■ **Task to complete**:
The listing below is to be duplicated exactly, with every picture omitted.

■ **Data shown**:

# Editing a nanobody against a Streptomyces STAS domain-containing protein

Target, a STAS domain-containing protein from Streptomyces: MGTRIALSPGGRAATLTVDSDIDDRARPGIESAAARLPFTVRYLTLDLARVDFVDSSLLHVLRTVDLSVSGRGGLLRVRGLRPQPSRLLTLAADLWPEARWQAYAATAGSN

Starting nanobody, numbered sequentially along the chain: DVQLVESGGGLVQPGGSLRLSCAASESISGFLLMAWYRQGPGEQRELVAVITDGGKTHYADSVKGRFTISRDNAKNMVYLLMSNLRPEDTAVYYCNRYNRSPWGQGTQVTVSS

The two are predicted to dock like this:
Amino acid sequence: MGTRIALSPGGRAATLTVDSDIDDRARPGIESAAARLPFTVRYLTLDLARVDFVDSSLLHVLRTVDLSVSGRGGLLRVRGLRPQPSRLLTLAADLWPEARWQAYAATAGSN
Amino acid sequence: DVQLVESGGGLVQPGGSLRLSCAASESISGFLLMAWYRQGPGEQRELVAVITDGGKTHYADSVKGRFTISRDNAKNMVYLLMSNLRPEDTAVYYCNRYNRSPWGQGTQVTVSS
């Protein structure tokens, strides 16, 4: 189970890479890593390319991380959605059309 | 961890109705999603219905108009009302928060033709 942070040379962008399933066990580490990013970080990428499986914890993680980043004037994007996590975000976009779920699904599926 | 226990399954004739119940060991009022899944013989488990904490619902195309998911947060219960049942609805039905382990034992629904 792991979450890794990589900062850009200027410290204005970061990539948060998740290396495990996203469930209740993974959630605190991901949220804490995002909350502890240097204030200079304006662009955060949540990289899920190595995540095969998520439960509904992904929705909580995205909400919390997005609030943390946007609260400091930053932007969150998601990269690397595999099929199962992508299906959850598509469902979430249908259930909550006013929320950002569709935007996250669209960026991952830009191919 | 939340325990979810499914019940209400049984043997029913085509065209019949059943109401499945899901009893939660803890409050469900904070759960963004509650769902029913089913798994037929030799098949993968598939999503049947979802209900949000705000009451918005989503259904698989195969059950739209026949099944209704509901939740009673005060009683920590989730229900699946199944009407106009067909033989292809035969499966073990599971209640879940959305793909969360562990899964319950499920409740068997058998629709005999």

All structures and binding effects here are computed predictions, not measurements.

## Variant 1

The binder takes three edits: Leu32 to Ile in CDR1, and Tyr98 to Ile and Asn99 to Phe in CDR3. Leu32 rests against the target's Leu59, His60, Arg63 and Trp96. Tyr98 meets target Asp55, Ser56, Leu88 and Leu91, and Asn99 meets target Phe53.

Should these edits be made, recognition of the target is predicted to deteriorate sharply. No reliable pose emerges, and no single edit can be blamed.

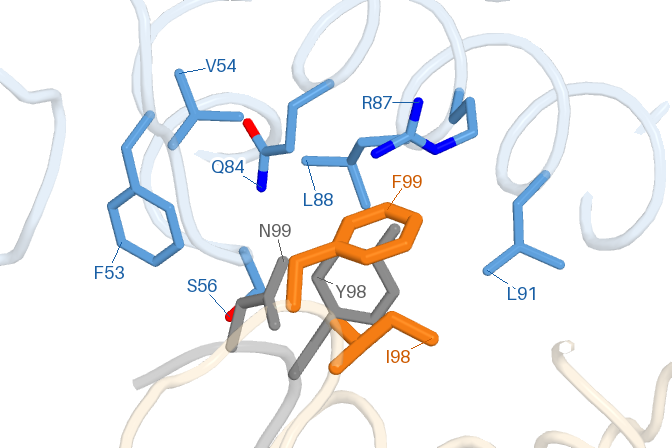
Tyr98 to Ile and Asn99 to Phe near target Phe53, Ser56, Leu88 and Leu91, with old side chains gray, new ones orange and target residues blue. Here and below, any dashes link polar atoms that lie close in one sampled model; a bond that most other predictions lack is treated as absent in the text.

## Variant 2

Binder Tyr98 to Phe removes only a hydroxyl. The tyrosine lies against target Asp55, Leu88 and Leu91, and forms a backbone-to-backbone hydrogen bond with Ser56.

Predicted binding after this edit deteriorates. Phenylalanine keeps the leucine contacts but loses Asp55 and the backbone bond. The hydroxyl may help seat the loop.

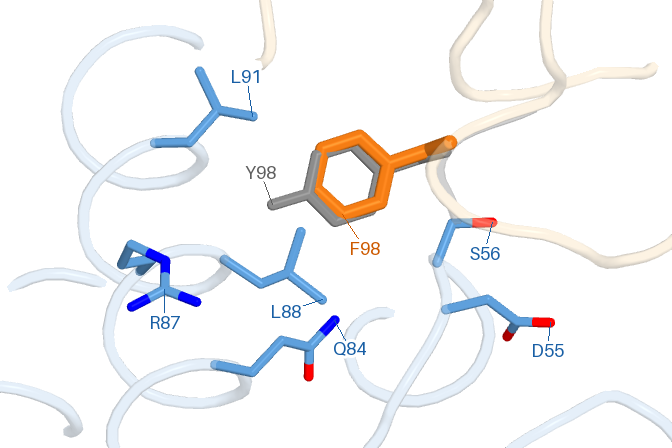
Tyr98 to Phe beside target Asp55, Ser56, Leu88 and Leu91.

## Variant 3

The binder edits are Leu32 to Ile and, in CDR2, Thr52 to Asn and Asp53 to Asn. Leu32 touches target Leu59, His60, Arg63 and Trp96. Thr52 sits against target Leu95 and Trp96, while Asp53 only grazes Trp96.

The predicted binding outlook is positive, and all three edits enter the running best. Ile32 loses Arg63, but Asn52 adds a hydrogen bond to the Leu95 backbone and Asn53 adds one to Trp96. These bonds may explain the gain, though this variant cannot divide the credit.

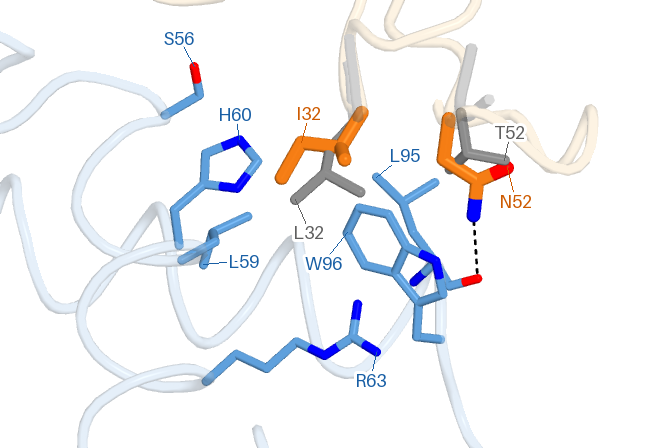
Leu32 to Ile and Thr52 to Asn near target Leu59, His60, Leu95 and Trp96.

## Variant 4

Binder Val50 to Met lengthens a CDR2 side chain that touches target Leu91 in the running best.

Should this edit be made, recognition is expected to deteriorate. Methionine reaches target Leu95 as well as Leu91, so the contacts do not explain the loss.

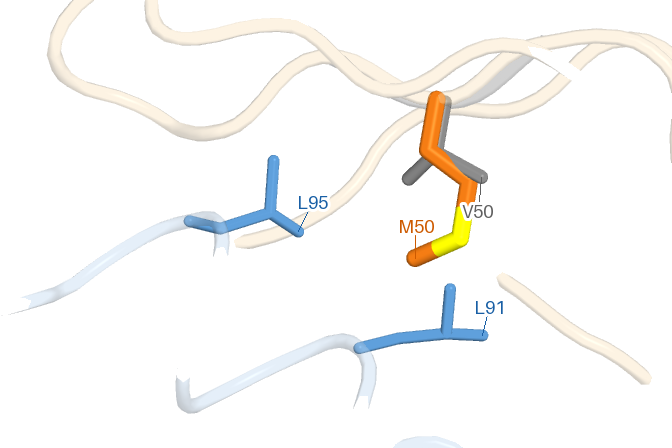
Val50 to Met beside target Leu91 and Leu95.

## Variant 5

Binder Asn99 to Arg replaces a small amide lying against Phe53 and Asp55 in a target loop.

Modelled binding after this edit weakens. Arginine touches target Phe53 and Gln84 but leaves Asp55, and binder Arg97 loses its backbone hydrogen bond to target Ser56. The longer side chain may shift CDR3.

■ **Exercise result**:
# Editing a nanobody against a Streptomyces STAS domain-containing protein

Target, a STAS domain-containing protein from Streptomyces: MGTRIALSPGGRAATLTVDSDIDDRARPGIESAAARLPFTVRYLTLDLARVDFVDSSLLHVLRTVDLSVSGRGGLLRVRGLRPQPSRLLTLAADLWPEARWQAYAATAGSN

Starting nanobody, numbered sequentially along the chain: DVQLVESGGGLVQPGGSLRLSCAASESISGFLLMAWYRQGPGEQRELVAVITDGGKTHYADSVKGRFTISRDNAKNMVYLLMSNLRPEDTAVYYCNRYNRSPWGQGTQVTVSS

The two are predicted to dock like this:
Amino acid sequence: MGTRIALSPGGRAATLTVDSDIDDRARPGIESAAARLPFTVRYLTLDLARVDFVDSSLLHVLRTVDLSVSGRGGLLRVRGLRPQPSRLLTLAADLWPEARWQAYAATAGSN
Amino acid sequence: DVQLVESGGGLVQPGGSLRLSCAASESISGFLLMAWYRQGPGEQRELVAVITDGGKTHYADSVKGRFTISRDNAKNMVYLLMSNLRPEDTAVYYCNRYNRSPWGQGTQVTVSS
């Protein structure tokens, strides 16, 4: 189970890479890593390319991380959605059309 | 961890109705999603219905108009009302928060033709 942070040379962008399933066990580490990013970080990428499986914890993680980043004037994007996590975000976009779920699904599926 | 226990399954004739119940060991009022899944013989488990904490619902195309998911947060219960049942609805039905382990034992629904 792991979450890794990589900062850009200027410290204005970061990539948060998740290396495990996203469930209740993974959630605190991901949220804490995002909350502890240097204030200079304006662009955060949540990289899920190595995540095969998520439960509904992904929705909580995205909400919390997005609030943390946007609260400091930053932007969150998601990269690397595999099929199962992508299906959850598509469902979430249908259930909550006013929320950002569709935007996250669209960026991952830009191919 | 939340325990979810499914019940209400049984043997029913085509065209019949059943109401499945899901009893939660803890409050469900904070759960963004509650769902029913089913798994037929030799098949993968598939999503049947979802209900949000705000009451918005989503259904698989195969059950739209026949099944209704509901939740009673005060009683920590989730229900699946199944009407106009067909033989292809035969499966073990599971209640879940959305793909969360562990899964319950499920409740068997058998629709005999």

All structures and binding effects here are computed predictions, not measurements.

## Variant 1

The binder takes three edits: Leu32 to Ile in CDR1, and Tyr98 to Ile and Asn99 to Phe in CDR3. Leu32 rests against the target's Leu59, His60, Arg63 and Trp96. Tyr98 meets target Asp55, Ser56, Leu88 and Leu91, and Asn99 meets target Phe53.

Should these edits be made, recognition of the target is predicted to deteriorate sharply. No reliable pose emerges, and no single edit can be blamed.

Tyr98 to Ile and Asn99 to Phe near target Phe53, Ser56, Leu88 and Leu91, with old side chains gray, new ones orange and target residues blue. Here and below, any dashes link polar atoms that lie close in one sampled model; a bond that most other predictions lack is treated as absent in the text.

## Variant 2

Binder Tyr98 to Phe removes only a hydroxyl. The tyrosine lies against target Asp55, Leu88 and Leu91, and forms a backbone-to-backbone hydrogen bond with Ser56.

Predicted binding after this edit deteriorates. Phenylalanine keeps the leucine contacts but loses Asp55 and the backbone bond. The hydroxyl may help seat the loop.

Tyr98 to Phe beside target Asp55, Ser56, Leu88 and Leu91.

## Variant 3

The binder edits are Leu32 to Ile and, in CDR2, Thr52 to Asn and Asp53 to Asn. Leu32 touches target Leu59, His60, Arg63 and Trp96. Thr52 sits against target Leu95 and Trp96, while Asp53 only grazes Trp96.

The predicted binding outlook is positive, and all three edits enter the running best. Ile32 loses Arg63, but Asn52 adds a hydrogen bond to the Leu95 backbone and Asn53 adds one to Trp96. These bonds may explain the gain, though this variant cannot divide the credit.

Leu32 to Ile and Thr52 to Asn near target Leu59, His60, Leu95 and Trp96.

## Variant 4

Binder Val50 to Met lengthens a CDR2 side chain that touches target Leu91 in the running best.

Should this edit be made, recognition is expected to deteriorate. Methionine reaches target Leu95 as well as Leu91, so the contacts do not explain the loss.

Val50 to Met beside target Leu91 and Leu95.

## Variant 5

Binder Asn99 to Arg replaces a small amide lying against Phe53 and Asp55 in a target loop.

Modelled binding after this edit weakens. Arginine touches target Phe53 and Gln84 but leaves Asp55, and binder Arg97 loses its backbone hydrogen bond to target Ser56. The longer side chain may shift CDR3.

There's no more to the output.